2. Nuts.—Examine a hazel nut. Notice the sheathing bracts at the base of the fruit. Crack the nut and examine the broken edge of the shell (pericarp) with a lens. Make out the three layers which compose it. How many seeds are present? Cut the seed (kernel) across and see that the bulk of it consists of two cotyledons ([Chap. I.]). Does the fruit open of itself, if undisturbed?
Compare the acorn of the oak. Trace the development of the acorn from the female flower, noticing that the cup is developed from a wrinkled disc surrounding the lower part of the flower. Cut across the ovary in June and notice that there are six ovules in it. In the ripe fruit observe that the cup separates easily from the nut. Remove the shell (pericarp) of the nut. How many seeds does it contain? What do you think has become of the other five ovules? Cut through the seed and observe the two cotyledons.
Compare the fruits of the beech. Notice that they are three-sided nuts (each being a seed enclosed in a woody pericarp); and that two nuts occur together, surrounded by a bristly woody cup which splits, when the nuts are ripe, into four valves.
3. Stone fruits.—Examine a ripe plum. Cut it open and crack the stone to see the single seed. Notice that the pericarp consists of three layers as in the hazel nut, but that here the middle layer is soft and fleshy, and the outer layer is the “skin.” The stone is the inner layer of the pericarp. Is there any special means of liberating the seed? Compare the cherry, and examine the seed and the three layers of the pericarp.
Examine the fruits of the blackberry and raspberry, and observe that each consists of several small stone-fruits arranged on the receptacle.
4. Berries.—The gooseberry.—Notice the stalk at the bottom of the fruit, and, at the top, the withered remains of the calyx. Cut across a half-ripe gooseberry and observe the thick, fleshy pericarp enclosing the seeds. Treat a ripe gooseberry in the same way, and observe that the pericarp has now for the most part become a soft pulp, in which the seeds are embedded. The rest of the pericarp is a membranous skin. Is there any special means of liberating the seeds?

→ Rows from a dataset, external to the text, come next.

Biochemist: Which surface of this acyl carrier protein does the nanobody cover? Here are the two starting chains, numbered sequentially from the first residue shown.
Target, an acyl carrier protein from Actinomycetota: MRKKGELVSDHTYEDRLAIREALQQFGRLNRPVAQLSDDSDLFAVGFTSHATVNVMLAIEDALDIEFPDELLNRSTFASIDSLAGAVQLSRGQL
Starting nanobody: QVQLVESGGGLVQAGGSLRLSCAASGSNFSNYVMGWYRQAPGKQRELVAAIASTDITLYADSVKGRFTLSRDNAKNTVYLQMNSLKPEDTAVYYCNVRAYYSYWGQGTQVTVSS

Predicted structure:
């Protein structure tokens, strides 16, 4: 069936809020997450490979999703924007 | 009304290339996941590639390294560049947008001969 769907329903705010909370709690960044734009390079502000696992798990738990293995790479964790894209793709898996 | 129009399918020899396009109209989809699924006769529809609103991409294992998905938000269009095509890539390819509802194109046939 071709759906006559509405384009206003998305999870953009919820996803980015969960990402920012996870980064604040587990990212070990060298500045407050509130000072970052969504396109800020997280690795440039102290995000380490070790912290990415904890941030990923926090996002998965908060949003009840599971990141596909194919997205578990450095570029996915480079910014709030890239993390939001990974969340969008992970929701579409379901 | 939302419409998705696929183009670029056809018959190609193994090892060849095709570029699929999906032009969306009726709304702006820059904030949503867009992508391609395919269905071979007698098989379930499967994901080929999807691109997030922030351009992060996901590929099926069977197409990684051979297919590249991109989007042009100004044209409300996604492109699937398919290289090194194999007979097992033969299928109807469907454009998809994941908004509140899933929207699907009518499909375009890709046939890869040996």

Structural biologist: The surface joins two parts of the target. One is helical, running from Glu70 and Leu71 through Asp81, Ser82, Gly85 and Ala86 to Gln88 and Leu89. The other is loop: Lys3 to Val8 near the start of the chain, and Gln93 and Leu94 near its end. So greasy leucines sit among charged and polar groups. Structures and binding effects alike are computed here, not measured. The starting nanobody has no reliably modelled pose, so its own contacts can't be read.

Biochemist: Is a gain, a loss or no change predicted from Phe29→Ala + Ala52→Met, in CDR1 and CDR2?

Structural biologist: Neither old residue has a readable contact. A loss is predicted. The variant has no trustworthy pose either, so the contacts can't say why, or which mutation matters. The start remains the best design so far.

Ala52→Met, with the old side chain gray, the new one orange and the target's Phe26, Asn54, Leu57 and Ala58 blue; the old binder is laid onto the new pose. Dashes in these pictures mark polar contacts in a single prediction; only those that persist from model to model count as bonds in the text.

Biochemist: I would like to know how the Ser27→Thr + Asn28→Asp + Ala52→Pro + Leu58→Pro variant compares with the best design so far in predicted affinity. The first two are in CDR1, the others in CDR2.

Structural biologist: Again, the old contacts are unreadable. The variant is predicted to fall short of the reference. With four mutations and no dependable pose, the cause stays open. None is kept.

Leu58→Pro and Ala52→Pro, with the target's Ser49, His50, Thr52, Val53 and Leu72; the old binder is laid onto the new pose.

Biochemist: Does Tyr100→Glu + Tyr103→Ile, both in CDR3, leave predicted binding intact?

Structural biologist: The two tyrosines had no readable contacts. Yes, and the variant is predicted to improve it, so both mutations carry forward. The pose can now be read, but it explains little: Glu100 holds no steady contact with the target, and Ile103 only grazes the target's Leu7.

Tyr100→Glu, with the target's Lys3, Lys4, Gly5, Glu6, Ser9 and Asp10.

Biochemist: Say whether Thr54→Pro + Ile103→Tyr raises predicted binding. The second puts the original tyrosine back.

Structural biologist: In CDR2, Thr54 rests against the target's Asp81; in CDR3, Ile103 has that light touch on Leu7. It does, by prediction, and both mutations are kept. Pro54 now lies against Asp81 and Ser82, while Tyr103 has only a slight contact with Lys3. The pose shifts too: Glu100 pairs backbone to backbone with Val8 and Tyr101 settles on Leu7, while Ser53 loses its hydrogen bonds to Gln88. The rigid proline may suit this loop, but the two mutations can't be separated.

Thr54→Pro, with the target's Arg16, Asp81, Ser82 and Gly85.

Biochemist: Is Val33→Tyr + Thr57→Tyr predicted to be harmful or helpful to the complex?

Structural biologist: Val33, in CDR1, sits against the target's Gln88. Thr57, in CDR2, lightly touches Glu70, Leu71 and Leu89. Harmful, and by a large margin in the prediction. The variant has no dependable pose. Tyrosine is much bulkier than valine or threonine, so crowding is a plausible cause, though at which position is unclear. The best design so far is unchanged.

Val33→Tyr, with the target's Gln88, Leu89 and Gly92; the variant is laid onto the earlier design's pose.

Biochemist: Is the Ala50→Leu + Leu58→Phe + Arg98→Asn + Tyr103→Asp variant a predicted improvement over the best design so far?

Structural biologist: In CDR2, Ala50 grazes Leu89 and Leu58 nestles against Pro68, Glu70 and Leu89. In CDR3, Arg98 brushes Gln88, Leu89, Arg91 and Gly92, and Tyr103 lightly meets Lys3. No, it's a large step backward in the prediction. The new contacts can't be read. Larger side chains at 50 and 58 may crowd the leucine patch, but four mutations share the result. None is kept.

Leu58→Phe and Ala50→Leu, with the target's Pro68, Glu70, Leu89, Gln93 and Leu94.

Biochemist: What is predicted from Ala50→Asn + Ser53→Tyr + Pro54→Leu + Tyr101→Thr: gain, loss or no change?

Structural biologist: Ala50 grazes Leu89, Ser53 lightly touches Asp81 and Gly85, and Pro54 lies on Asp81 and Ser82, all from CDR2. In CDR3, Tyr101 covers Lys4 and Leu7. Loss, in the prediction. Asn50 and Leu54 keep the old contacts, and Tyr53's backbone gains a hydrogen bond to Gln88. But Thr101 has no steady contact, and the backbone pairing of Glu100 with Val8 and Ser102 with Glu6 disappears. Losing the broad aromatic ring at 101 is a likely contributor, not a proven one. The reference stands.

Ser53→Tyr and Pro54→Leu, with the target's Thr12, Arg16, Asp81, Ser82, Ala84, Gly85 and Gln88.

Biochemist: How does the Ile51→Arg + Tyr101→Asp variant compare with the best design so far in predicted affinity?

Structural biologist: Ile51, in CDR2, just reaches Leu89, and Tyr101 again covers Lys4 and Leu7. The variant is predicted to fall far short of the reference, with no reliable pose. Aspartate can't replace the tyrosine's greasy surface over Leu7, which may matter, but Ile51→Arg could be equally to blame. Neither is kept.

Compare grapes, currants, oranges, and vegetable marrow fruits, and notice that the structure of these resembles that of the gooseberry.
5. The apple.—Cut across the receptacle of the flower (apple blossom) and notice how the five carpels are buried in it ([p. 106]). Trace the formation of the fruit, and see how the receptacle becomes larger and larger during ripening. At the top of the ripe fruit observe the withered remains of the calyx. Cut the apple through across the middle to see the core. This consists of the horny walls of the five carpels and the contained seeds (pips). From what part of the flower is the fleshy, eatable part of the apple derived? Compare the pear.
6. The rose hip.—Examine fruits of the wild rose. Notice that they are urn-shaped. On the flat rim of the urn observe the five scars left by the sepals (or, in some cases, the sepals themselves). In the opening of the urn see a tuft of greyish hairs. Cut the fruit down from top to bottom through the middle to see the thick, fleshy wall of the urn and the contained nutlets. From what part of the flower is the fleshy wall of the hip derived? Examine a nutlet. What does the tuft of hairs seen in the mouth of the urn consist of? Open a nutlet with a needle and pick out the seed.